Les mentions qui y sont portées ne sont remises en cause par aucune des parties et dès lors ils doivent servir de support pour apprécier les demandes du salarié.

Il convient d’observer que les temps de trajet étaient pris en compte de manière séparée et rémunérés en tant que tels, jusque fin novembre 2017.

Alors que les modalités de travail du salarié n’ont pas évolué, les enregistrements opérés ne mentionnent plus les temps de trajet qui doivent être décomptés du temps effectif de travail pour apprécier la durée effective de travail.

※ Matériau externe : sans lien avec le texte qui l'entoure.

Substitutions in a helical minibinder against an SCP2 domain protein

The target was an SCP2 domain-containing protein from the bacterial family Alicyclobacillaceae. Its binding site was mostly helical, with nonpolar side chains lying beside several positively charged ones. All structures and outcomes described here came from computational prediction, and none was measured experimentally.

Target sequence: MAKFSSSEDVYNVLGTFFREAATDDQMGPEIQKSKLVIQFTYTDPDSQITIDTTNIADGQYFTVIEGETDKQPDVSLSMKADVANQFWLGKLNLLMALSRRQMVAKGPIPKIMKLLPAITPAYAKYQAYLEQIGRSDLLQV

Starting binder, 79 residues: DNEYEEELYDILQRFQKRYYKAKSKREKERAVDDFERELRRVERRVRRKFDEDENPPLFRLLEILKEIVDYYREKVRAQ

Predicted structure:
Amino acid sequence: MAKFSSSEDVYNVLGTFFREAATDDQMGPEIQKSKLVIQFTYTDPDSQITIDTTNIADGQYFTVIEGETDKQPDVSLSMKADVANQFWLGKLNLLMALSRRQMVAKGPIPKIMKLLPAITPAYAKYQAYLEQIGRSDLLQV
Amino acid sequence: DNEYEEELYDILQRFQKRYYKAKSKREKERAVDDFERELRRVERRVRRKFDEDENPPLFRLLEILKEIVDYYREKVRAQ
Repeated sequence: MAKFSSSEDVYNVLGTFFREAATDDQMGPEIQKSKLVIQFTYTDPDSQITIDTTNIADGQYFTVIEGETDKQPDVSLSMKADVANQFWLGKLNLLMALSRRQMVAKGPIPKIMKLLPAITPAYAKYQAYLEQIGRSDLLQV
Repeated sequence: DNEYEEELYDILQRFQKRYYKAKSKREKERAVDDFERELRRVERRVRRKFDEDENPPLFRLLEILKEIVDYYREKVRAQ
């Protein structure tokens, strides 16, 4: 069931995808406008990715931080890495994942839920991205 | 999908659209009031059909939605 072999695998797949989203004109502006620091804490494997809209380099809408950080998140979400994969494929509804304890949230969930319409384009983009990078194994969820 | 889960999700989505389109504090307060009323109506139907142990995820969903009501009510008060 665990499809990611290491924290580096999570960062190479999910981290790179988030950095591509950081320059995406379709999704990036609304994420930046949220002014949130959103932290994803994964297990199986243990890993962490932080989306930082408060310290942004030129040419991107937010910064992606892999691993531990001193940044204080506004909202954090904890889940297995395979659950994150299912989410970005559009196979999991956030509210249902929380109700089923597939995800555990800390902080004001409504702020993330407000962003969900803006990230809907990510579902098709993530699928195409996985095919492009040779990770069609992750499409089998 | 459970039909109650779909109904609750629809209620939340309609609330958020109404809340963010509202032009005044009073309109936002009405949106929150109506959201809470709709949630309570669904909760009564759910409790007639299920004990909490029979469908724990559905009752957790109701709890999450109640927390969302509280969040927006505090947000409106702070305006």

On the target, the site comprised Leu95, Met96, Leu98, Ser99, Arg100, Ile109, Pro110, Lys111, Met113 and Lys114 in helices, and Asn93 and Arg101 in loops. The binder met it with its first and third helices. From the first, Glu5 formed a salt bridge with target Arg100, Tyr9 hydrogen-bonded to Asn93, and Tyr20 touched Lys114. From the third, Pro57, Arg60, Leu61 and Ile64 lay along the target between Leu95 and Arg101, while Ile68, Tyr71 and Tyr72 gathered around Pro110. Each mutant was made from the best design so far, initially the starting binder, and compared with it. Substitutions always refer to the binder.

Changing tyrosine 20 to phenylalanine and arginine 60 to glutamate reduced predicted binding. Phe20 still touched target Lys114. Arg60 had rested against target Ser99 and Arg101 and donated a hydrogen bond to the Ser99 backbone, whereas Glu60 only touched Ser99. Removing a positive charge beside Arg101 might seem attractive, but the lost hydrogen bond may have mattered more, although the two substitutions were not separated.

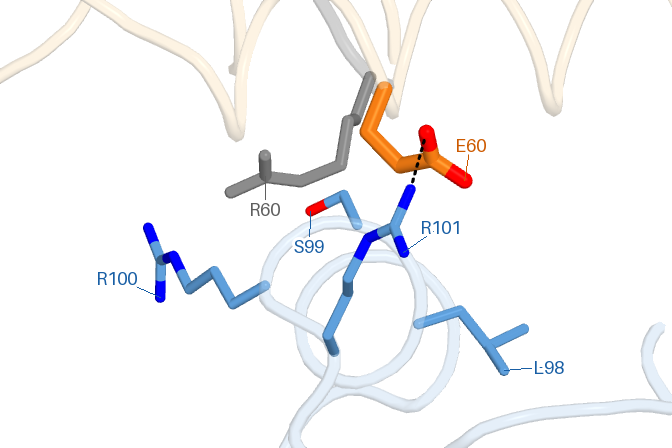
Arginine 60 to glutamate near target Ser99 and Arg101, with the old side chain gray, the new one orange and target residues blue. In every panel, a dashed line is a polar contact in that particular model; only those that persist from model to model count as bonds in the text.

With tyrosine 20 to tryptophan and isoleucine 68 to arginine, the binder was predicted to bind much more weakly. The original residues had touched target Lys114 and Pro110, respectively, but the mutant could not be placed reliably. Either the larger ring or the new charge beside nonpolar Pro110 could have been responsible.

C’est pourquoi, compte tenu des éléments produits, des majorations applicables à hauteur de 25 % pour les huit premières heures, soit 14,38 euros, puis de 50 % pour les suivantes, soit 17,26 euros, des versements effectués par l’employeur au titre des heures supplémentaires, déduction faite des temps de trajet pour la période au cours de laquelle ils n’étaient plus décomptés compte tenu de la conviction de la cour quant aux heures supplémentaires accomplies sur cette même période, les comptes entre les parties s’établissent comme suit sur la période non prescrite :

(…)

Dès lors que l’employeur a trop payé pour un montant cumulé de 1 297,76 euros alors qu’il est dû au salarié 821,50 euros, il en résulte un solde en faveur de l’employeur, de sorte que le salarié doit être débouté de sa demande de rappel de salaire au titre des heures supplémentaires, la cour infirmant ainsi le jugement entrepris.